§ WHAT TO PRODUCE: Below are the records; extract from them the line containing "With Y6V and" to the line containing "A54L beside target Tyr25 and Ser27.", both lines included, exactly and with no pictures.

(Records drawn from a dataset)
===============

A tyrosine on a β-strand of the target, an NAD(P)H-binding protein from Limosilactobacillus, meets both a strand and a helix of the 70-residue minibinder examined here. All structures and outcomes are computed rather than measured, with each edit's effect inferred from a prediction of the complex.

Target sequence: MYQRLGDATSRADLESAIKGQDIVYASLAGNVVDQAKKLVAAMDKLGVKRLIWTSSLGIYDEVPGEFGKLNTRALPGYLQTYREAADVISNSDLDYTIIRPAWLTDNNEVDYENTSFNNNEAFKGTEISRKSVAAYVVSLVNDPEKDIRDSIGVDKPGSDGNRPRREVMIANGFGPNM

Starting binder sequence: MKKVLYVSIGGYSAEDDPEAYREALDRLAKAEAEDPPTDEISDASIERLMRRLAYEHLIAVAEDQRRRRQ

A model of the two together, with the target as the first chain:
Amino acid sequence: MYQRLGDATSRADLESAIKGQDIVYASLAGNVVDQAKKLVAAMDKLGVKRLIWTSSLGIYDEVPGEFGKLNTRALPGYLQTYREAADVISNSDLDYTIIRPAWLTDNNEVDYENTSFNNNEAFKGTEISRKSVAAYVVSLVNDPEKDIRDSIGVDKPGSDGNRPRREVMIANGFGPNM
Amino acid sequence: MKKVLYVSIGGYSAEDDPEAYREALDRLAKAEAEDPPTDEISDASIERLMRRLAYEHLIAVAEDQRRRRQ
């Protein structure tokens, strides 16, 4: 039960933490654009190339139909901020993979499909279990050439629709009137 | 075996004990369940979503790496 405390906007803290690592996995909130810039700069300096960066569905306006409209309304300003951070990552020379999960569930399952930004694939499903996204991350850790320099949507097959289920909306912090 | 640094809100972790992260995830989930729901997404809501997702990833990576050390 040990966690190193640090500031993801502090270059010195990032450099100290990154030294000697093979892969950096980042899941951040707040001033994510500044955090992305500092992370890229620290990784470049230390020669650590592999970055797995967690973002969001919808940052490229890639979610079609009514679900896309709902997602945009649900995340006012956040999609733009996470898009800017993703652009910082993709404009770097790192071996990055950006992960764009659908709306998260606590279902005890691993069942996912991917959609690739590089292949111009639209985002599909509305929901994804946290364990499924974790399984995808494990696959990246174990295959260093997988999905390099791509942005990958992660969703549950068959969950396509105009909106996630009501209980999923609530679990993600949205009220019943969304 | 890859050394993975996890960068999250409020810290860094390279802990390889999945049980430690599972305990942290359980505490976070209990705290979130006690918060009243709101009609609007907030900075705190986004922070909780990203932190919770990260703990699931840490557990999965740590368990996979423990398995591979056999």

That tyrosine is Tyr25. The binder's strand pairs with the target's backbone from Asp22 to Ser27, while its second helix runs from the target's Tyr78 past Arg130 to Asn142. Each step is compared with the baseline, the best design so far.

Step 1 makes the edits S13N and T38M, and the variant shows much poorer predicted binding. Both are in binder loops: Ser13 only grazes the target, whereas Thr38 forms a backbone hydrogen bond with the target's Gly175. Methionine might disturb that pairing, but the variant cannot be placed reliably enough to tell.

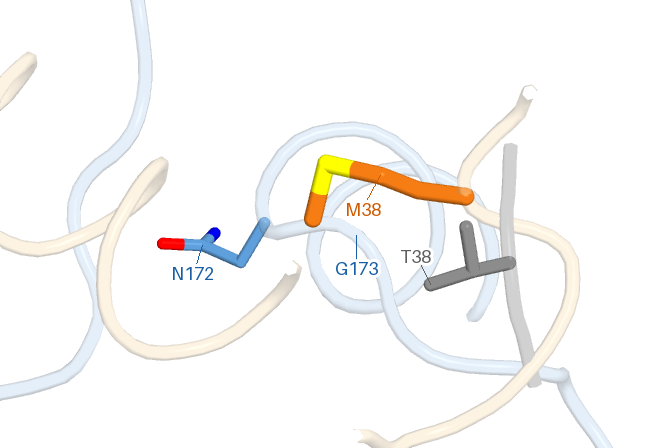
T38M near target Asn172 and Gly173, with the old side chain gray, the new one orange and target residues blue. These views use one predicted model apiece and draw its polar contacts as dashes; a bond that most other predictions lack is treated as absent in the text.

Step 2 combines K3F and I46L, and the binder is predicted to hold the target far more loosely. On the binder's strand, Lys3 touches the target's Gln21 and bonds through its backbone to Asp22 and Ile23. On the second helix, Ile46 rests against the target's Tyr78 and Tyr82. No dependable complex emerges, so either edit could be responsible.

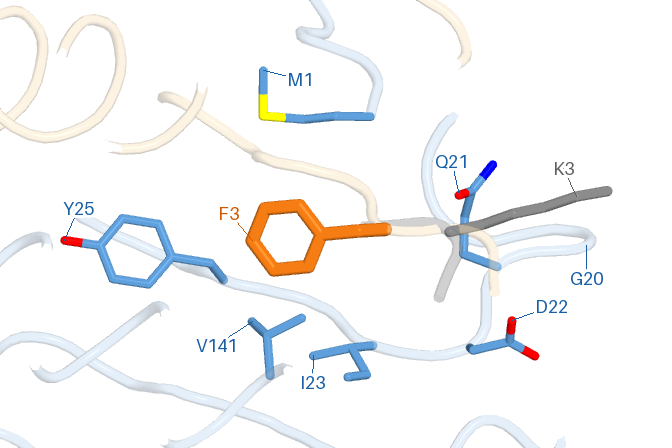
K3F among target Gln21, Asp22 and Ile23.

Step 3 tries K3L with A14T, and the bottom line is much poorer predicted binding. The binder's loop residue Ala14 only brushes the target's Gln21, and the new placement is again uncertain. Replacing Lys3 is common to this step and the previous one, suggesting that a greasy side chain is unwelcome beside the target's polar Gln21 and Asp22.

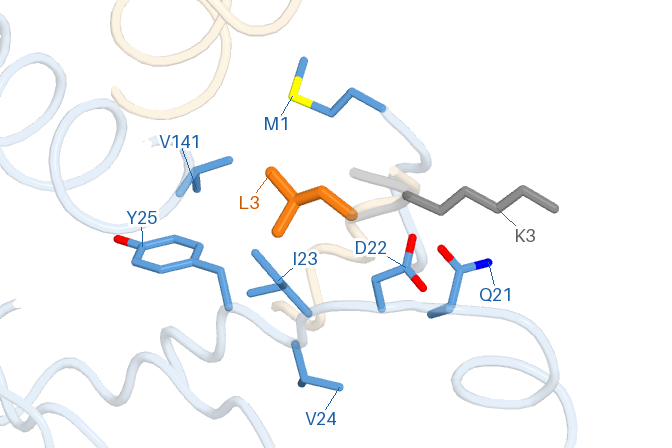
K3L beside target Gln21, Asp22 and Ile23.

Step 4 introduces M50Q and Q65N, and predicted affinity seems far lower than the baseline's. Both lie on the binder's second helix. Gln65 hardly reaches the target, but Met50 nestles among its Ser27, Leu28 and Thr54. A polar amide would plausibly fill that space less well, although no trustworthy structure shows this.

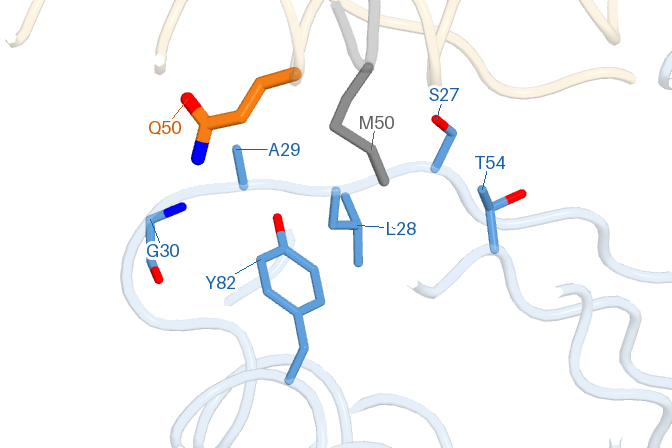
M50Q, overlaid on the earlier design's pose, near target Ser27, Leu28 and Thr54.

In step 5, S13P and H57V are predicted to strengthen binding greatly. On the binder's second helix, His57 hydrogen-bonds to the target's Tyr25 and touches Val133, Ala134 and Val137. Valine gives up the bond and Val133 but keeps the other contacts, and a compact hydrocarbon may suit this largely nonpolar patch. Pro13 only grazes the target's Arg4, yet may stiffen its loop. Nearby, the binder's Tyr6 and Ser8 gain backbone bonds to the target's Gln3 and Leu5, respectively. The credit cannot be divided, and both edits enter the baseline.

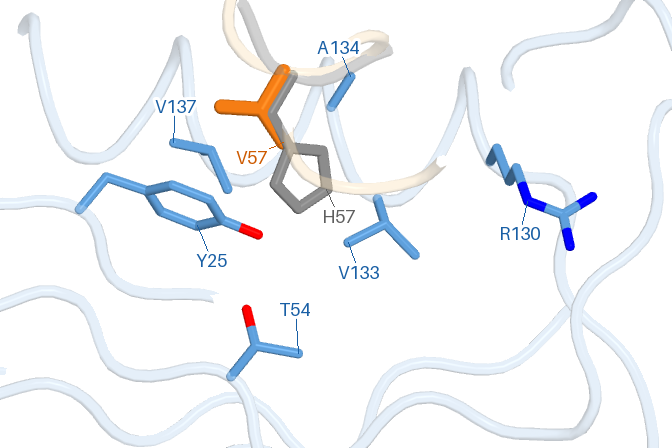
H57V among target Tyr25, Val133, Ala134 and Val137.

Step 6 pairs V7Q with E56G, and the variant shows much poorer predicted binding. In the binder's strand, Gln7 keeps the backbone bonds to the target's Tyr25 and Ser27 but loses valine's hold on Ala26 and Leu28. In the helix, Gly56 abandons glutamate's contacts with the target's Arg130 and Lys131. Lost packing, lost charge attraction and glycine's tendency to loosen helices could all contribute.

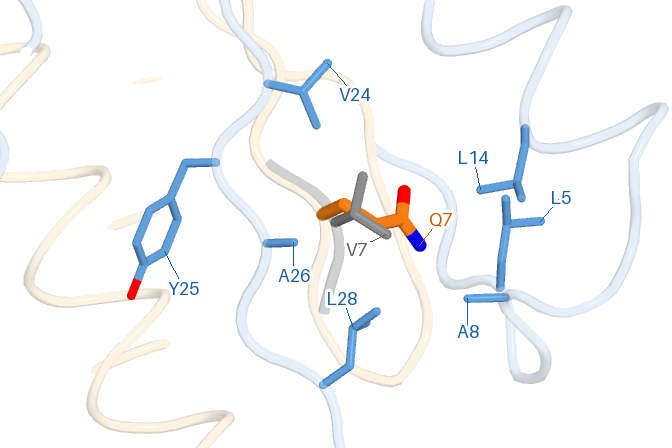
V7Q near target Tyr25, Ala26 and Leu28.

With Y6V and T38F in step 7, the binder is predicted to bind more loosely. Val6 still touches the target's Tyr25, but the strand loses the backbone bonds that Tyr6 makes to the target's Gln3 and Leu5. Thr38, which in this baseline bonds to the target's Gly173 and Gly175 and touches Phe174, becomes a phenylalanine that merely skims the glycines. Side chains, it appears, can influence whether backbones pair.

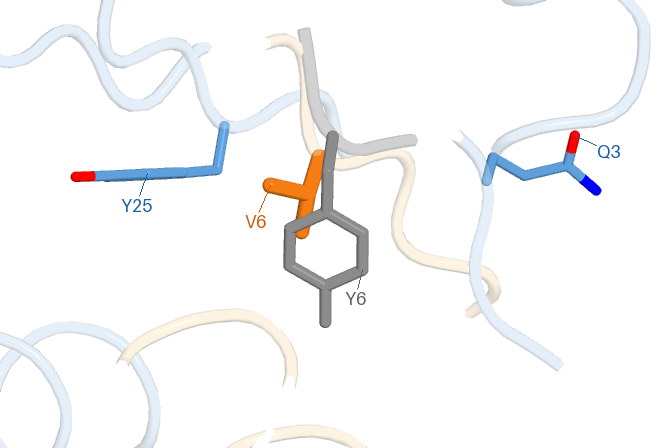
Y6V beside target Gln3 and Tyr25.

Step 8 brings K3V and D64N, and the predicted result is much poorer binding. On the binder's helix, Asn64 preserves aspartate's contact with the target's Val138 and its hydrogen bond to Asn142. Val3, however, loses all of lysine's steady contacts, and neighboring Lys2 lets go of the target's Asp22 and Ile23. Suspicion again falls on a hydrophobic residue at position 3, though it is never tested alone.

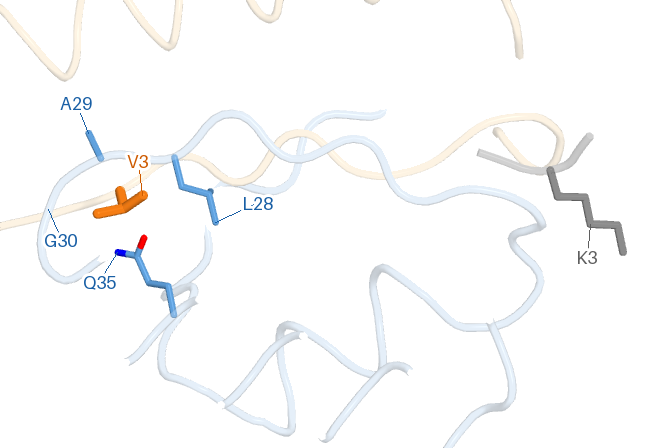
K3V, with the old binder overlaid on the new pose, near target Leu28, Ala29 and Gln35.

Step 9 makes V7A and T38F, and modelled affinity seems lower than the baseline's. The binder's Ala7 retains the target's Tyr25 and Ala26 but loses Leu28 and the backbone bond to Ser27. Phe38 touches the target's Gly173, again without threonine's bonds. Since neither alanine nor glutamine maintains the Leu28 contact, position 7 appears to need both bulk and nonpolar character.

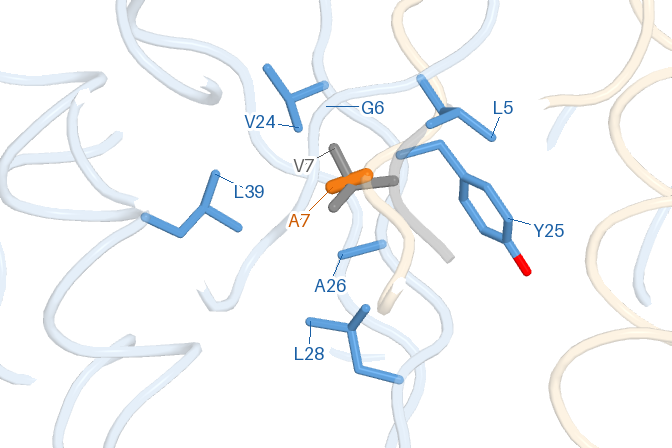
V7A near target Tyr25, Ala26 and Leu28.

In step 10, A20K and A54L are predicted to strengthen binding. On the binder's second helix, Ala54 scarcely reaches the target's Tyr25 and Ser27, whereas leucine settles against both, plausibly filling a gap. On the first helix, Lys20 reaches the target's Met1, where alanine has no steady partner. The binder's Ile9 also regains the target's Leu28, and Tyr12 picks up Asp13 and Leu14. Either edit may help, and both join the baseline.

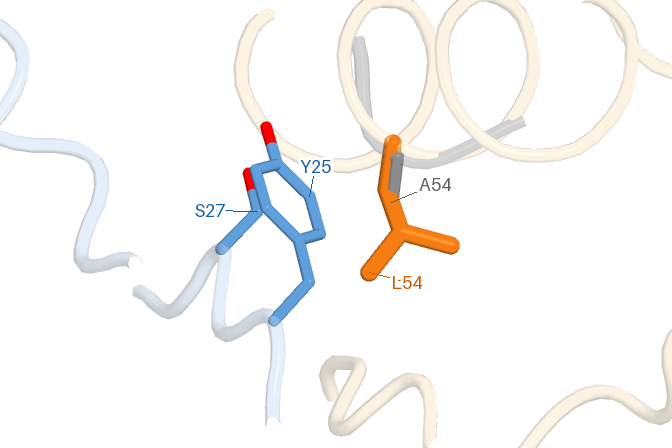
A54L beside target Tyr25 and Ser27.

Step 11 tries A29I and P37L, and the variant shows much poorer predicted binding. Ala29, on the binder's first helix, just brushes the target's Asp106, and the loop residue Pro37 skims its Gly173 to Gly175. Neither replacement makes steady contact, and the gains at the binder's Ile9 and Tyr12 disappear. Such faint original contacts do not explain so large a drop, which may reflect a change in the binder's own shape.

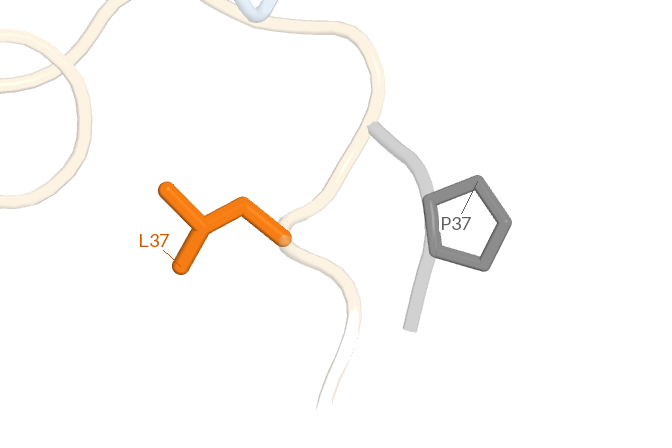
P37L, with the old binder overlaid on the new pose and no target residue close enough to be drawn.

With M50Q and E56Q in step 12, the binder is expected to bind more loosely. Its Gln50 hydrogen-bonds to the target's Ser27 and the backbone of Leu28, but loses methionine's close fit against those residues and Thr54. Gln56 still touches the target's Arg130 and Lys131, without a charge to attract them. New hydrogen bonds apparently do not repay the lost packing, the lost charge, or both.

===============

§ YOUR SOLUTION:
With Y6V and T38F in step 7, the binder is predicted to bind more loosely. Val6 still touches the target's Tyr25, but the strand loses the backbone bonds that Tyr6 makes to the target's Gln3 and Leu5. Thr38, which in this baseline bonds to the target's Gly173 and Gly175 and touches Phe174, becomes a phenylalanine that merely skims the glycines. Side chains, it appears, can influence whether backbones pair.

Y6V beside target Gln3 and Tyr25.

Step 8 brings K3V and D64N, and the predicted result is much poorer binding. On the binder's helix, Asn64 preserves aspartate's contact with the target's Val138 and its hydrogen bond to Asn142. Val3, however, loses all of lysine's steady contacts, and neighboring Lys2 lets go of the target's Asp22 and Ile23. Suspicion again falls on a hydrophobic residue at position 3, though it is never tested alone.

K3V, with the old binder overlaid on the new pose, near target Leu28, Ala29 and Gln35.

Step 9 makes V7A and T38F, and modelled affinity seems lower than the baseline's. The binder's Ala7 retains the target's Tyr25 and Ala26 but loses Leu28 and the backbone bond to Ser27. Phe38 touches the target's Gly173, again without threonine's bonds. Since neither alanine nor glutamine maintains the Leu28 contact, position 7 appears to need both bulk and nonpolar character.

V7A near target Tyr25, Ala26 and Leu28.

In step 10, A20K and A54L are predicted to strengthen binding. On the binder's second helix, Ala54 scarcely reaches the target's Tyr25 and Ser27, whereas leucine settles against both, plausibly filling a gap. On the first helix, Lys20 reaches the target's Met1, where alanine has no steady partner. The binder's Ile9 also regains the target's Leu28, and Tyr12 picks up Asp13 and Leu14. Either edit may help, and both join the baseline.

A54L beside target Tyr25 and Ser27.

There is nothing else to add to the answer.